Provided data >>

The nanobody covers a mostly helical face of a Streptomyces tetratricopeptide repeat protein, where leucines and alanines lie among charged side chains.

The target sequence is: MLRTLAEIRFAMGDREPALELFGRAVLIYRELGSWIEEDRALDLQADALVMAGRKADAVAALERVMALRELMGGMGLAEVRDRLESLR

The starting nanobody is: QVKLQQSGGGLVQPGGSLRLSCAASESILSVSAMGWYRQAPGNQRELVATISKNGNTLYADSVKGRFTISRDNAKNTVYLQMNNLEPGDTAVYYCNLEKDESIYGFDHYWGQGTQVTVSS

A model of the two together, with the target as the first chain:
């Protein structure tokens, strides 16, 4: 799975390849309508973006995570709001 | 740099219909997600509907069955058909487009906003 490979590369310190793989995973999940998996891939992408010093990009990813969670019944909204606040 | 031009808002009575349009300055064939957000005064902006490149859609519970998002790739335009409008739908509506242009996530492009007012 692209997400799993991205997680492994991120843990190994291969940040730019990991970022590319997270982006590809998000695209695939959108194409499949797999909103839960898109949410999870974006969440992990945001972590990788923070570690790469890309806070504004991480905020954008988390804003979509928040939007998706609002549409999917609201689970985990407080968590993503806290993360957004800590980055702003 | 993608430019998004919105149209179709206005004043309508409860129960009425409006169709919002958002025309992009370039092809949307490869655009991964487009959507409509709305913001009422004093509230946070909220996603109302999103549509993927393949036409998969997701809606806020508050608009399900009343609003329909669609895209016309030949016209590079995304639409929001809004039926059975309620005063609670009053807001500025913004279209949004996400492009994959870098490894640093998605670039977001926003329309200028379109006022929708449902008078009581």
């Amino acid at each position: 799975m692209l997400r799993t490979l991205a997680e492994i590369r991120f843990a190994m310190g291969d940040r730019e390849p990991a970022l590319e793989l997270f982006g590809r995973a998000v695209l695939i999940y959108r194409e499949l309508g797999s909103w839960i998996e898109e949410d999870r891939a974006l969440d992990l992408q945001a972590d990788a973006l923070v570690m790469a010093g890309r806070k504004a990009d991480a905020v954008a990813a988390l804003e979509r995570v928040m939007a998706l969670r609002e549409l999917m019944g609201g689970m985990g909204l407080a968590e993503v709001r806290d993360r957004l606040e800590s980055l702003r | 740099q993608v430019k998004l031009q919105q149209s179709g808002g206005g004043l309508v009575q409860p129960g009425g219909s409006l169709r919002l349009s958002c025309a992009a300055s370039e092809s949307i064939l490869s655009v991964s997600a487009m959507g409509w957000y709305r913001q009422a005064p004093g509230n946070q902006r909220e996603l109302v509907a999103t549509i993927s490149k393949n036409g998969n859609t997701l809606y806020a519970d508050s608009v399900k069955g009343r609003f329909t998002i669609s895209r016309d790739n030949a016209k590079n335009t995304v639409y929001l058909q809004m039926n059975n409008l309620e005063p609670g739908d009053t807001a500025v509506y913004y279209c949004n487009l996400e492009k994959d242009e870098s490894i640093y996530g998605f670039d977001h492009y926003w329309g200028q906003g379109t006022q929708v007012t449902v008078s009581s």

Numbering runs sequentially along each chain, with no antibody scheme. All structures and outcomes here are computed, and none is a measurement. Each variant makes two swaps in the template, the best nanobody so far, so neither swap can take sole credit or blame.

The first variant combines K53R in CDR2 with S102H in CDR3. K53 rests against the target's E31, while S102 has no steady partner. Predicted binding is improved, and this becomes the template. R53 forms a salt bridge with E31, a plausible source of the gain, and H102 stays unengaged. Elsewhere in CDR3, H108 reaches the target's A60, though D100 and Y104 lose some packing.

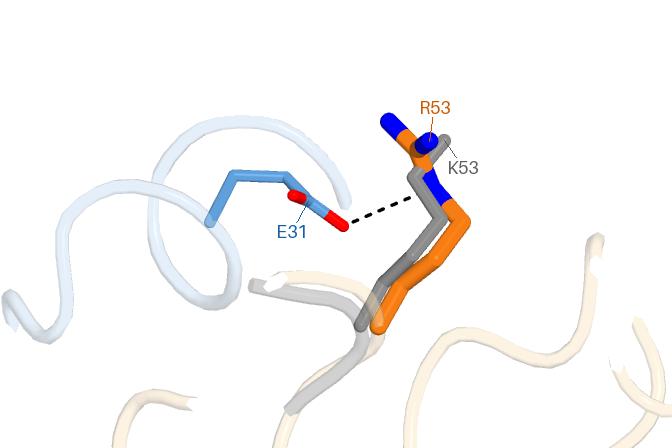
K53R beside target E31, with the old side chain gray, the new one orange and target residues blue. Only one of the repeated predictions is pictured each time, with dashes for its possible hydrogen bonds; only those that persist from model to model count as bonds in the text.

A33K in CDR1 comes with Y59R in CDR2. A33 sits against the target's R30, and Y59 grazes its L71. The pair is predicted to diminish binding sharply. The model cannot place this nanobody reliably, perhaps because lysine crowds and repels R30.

Work request >> What should come out is the exact run of lines from the one holding "K53R beside target" through the end of the records above, and nothing besides.

Result of the exercise >>
K53R beside target E31, with the old side chain gray, the new one orange and target residues blue. Only one of the repeated predictions is pictured each time, with dashes for its possible hydrogen bonds; only those that persist from model to model count as bonds in the text.

A33K in CDR1 comes with Y59R in CDR2. A33 sits against the target's R30, and Y59 grazes its L71. The pair is predicted to diminish binding sharply. The model cannot place this nanobody reliably, perhaps because lysine crowds and repels R30.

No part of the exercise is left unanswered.